Но ей не было дано шанса. Первым заговорил Брат Кулак. То, что он сказал, и как он это сказал, немедленно изгнало все мысли об исповеди.
— Теперь оставь нас, Сцилла. — Тон его был резок и нетерпелив, будто она была докучной помехой, а не Его ангелом и правой рукой.
Голова ее вздернулась от удивления. Она глядела на Него в уязвленном непонимании, не в силах поверить, что он прогоняет ее так небрежно. Она отсутствовала пятнадцать дней, мужествуя с Миром Профанов и подвергая опасности самую душу свою ради Него, и вот, Ему до этого нет дела. Его глаза не отрывались от лиц; этого неверного, Марши, и если бы заставить ее описать выражение Его лица, она бы сказала, что это великая надежда.
— Но… но этот человек опасен, Господин! — робко попыталась она возразить. Вдруг ее охватило тошнотворное ощущение. Я так низко папа, что не стою более Его любви. Он видит. Он знает. Я стала меньше пыли в глазах Его.
Глаза Брата Кулака начали становиться желтоватыми еще три года назад. Он говорил, это еще один знак, что Рука Господа на Нем; это отражение златых улиц Неба. Сейчас эти землистые глаза пылали яростью нетерпения. Яростью, направленной на нее. И это приковало ее к месту, не в силах ни говорить, ни шевельнуться.
— Я сказал: оставь нас! — Похожее на череп лицо затвердело, и Он ударил по подлокотнику кресла костлявым кулаком в голубых прожилках. — Вон отсюда, идиотка! Вон!

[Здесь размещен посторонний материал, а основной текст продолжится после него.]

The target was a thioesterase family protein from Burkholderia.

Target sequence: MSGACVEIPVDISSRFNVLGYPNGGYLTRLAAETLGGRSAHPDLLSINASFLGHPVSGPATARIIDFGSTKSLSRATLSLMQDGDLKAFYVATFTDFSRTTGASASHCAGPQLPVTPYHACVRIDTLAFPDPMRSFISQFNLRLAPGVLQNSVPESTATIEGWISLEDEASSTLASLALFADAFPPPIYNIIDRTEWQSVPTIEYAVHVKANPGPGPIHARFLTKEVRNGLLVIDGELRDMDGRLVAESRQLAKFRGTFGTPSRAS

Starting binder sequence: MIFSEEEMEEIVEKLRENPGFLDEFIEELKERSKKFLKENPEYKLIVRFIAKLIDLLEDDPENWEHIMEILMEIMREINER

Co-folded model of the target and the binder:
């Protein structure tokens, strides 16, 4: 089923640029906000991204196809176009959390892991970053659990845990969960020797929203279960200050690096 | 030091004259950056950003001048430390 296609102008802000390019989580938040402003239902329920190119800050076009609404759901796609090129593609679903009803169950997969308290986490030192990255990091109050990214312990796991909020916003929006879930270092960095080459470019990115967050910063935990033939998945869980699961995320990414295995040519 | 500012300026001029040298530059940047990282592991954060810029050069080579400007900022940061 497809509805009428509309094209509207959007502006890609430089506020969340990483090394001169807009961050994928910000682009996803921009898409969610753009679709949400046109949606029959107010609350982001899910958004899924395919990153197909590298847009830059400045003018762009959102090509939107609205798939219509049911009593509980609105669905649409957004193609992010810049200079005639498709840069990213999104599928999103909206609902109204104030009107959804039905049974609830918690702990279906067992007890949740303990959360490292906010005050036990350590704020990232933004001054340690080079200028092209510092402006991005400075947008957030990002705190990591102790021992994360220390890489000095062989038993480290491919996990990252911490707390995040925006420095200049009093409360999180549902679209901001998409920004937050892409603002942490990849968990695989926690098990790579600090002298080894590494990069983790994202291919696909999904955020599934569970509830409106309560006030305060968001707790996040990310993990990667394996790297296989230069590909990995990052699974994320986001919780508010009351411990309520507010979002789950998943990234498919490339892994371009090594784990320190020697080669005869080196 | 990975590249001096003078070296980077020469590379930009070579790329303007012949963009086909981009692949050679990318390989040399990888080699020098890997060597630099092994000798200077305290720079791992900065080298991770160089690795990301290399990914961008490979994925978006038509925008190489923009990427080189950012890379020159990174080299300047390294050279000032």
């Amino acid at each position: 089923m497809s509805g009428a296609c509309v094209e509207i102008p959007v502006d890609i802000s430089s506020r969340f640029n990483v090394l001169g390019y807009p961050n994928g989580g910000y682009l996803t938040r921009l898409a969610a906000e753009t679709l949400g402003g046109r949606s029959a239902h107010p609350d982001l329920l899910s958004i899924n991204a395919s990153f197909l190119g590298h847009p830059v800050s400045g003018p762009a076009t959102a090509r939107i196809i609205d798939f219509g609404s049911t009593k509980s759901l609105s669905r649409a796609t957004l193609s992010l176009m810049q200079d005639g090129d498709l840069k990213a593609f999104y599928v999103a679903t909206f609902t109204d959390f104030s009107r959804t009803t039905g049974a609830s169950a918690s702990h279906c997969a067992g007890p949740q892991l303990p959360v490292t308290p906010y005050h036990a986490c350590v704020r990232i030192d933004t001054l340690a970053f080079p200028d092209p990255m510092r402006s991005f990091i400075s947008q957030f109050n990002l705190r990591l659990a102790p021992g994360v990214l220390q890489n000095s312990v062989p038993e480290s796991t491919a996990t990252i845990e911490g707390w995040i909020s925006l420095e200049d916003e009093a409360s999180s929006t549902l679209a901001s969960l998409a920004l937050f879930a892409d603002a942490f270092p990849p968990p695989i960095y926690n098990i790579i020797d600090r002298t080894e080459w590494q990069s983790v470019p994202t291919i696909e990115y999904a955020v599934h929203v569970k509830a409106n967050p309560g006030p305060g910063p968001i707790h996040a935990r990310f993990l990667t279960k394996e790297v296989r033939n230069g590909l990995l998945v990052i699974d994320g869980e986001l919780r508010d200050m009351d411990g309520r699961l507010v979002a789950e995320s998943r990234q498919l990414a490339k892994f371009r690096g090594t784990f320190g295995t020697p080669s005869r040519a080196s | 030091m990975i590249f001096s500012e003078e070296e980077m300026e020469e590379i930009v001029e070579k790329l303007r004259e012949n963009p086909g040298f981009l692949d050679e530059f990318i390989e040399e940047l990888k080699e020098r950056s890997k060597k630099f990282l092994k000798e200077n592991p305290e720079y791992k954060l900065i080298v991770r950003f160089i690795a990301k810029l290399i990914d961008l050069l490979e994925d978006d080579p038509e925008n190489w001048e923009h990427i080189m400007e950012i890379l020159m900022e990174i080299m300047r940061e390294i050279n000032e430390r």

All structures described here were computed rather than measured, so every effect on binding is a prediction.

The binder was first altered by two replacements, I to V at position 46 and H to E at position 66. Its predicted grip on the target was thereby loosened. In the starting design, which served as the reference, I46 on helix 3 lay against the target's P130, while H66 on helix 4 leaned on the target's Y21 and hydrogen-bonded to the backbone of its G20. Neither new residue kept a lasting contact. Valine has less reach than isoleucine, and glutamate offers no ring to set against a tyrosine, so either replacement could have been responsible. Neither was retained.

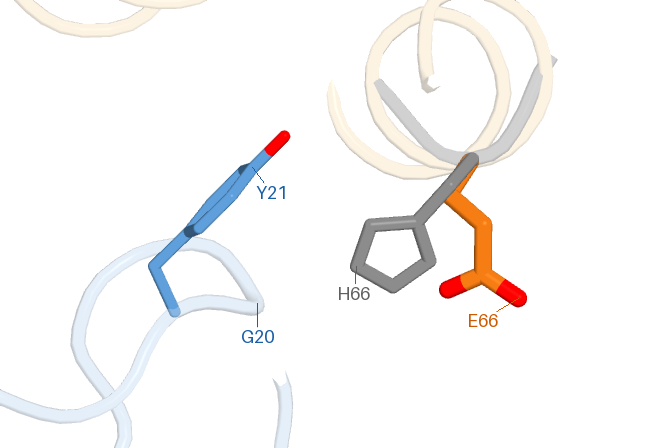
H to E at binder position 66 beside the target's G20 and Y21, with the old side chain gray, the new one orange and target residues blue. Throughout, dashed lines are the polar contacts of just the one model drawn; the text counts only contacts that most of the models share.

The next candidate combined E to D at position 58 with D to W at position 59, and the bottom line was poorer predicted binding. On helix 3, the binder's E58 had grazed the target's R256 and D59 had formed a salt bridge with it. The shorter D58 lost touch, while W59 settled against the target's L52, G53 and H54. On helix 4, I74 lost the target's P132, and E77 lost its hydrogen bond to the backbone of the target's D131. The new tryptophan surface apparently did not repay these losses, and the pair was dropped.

Сцилла повернулась и бросилась бежать, сжавшись под плетью Его недовольства и зная, что Он поразит ее смертью, если она не скроется с глаз Его. Она отвела дверь со своего пути, подавив в горле дикий крик боли и мольбы к Нему.
Ее каморка была на другом конце церкви, так что она будет под рукой у Господина, а в то же время найдет там убежище.

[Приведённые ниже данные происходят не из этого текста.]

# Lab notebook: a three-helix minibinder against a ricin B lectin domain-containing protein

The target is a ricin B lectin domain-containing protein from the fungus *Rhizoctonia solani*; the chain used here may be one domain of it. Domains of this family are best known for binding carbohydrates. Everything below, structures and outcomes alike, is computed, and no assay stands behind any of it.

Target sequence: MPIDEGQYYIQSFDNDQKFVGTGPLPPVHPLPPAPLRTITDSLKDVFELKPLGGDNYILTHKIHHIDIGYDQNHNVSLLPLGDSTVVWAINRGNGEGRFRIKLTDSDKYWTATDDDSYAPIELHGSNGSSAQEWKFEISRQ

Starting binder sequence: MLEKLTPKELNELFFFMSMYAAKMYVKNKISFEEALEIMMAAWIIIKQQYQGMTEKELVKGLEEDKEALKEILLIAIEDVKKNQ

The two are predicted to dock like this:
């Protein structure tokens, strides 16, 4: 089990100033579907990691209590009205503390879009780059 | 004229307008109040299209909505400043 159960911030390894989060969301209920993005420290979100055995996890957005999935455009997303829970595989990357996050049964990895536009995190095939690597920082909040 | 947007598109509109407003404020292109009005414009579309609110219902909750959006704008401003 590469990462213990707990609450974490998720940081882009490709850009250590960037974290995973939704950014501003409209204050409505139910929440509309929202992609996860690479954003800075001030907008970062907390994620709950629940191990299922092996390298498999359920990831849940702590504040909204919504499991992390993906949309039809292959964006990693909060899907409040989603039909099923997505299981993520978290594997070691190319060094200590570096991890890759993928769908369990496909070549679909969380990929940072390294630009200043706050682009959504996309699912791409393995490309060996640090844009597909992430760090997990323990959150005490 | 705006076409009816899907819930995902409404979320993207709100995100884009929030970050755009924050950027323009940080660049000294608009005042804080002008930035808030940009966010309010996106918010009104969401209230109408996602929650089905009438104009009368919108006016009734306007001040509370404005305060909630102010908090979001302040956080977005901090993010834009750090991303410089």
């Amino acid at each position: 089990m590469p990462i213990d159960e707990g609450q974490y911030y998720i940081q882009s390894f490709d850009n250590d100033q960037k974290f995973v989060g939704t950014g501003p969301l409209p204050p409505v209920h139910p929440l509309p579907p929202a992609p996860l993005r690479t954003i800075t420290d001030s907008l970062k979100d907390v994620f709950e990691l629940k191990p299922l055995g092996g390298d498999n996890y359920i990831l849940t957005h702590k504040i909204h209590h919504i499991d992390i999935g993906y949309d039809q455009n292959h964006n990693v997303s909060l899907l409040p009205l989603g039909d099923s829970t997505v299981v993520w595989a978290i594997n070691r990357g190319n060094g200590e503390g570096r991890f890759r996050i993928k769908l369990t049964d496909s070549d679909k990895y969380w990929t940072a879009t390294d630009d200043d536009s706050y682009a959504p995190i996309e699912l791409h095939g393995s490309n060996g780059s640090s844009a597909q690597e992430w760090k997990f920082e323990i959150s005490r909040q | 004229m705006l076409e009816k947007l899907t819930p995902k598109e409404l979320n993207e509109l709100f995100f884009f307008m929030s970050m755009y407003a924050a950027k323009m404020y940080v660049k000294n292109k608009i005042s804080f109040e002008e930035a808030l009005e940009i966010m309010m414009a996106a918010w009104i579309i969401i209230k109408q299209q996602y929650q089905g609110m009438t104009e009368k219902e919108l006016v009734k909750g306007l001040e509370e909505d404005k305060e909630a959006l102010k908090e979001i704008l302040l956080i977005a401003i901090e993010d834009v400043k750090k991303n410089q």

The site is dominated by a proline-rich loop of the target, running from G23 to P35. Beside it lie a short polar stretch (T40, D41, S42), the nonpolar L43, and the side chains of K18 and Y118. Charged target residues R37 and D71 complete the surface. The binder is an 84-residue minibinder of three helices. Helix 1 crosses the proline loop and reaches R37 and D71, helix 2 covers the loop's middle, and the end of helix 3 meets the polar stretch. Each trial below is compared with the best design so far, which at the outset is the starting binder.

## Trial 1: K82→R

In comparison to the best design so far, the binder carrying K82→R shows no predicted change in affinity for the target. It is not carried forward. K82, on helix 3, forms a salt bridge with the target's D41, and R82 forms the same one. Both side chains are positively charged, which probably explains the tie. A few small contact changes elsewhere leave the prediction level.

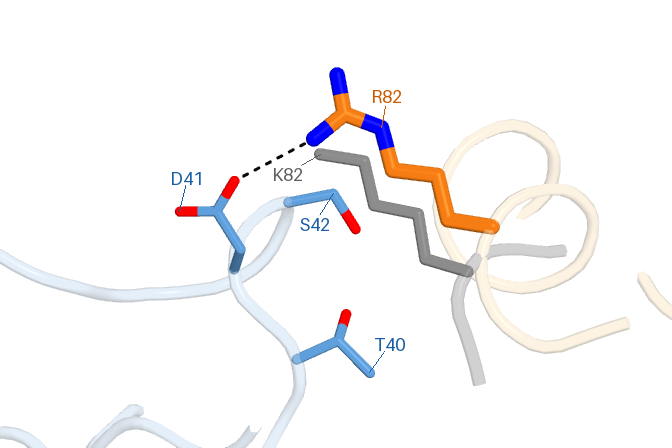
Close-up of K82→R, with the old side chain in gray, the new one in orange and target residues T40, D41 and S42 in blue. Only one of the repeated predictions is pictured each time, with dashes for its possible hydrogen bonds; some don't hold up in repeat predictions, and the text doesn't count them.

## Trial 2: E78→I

Металлические подошвы стучали по мозаичному полу, когда она бежала, оступаясь. Оказавшись у себя в комнате, она бросилась на приподнятый пенный коврик, служивший ей кроватью, и погрузила лицо в утешительную мягкость. Дыхание вырывалось из нее резкими толчками, но она не плакала.
Ангелы не плачут.
Никогда.
Плакать — это было бы мерзостью. Плакать — это было бы последним беззаконием.